§ **TASK ITEM**:
Report how many lines in the records hold the string "with"; give the number and nothing else.

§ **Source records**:
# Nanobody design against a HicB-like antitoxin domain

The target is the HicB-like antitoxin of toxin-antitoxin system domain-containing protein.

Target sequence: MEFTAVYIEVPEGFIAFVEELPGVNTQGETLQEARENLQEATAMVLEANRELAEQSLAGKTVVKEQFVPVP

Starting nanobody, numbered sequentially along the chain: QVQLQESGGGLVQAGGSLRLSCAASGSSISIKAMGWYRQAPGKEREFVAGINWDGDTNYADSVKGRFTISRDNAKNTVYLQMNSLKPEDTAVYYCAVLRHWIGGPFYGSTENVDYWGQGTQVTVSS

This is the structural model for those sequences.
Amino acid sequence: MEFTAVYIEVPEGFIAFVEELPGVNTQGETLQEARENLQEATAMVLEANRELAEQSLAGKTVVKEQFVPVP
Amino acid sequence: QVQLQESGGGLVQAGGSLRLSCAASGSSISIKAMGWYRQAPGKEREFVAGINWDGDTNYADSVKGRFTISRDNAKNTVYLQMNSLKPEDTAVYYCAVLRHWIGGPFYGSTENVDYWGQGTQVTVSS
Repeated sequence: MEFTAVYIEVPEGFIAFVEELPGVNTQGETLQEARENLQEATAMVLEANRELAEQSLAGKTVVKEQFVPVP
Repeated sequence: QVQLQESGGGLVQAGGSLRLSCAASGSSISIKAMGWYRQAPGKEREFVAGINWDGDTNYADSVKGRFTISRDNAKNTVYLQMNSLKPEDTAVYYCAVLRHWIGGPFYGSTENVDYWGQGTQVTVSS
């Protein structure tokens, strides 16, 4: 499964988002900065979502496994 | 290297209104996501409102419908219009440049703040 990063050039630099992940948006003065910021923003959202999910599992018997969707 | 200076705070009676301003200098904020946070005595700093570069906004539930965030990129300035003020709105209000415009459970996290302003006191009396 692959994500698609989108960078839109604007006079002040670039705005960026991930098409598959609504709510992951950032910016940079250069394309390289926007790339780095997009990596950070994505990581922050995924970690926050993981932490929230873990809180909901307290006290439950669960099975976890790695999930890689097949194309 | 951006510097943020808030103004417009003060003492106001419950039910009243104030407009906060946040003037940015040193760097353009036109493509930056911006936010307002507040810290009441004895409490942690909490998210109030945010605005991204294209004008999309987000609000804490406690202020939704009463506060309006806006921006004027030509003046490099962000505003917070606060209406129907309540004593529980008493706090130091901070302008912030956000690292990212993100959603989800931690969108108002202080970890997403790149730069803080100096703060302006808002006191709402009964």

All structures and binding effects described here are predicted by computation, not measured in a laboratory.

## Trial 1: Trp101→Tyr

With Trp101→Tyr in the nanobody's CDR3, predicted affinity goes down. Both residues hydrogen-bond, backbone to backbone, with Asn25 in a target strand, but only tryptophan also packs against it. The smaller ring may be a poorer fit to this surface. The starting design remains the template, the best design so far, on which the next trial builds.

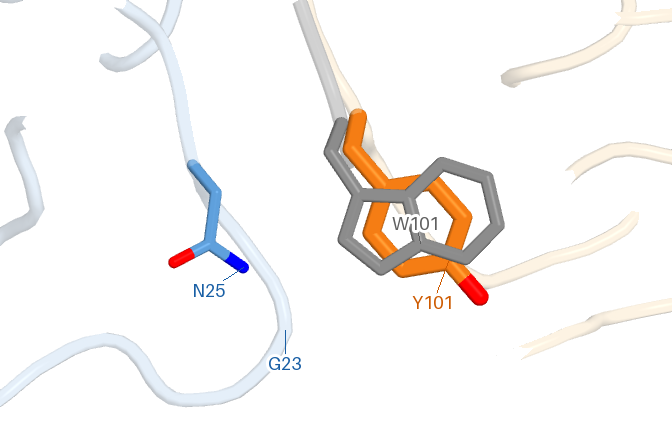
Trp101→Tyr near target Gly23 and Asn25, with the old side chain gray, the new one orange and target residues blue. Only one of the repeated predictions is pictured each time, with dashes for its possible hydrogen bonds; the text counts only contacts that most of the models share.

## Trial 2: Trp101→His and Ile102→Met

§ **ANSWER BOX**:
2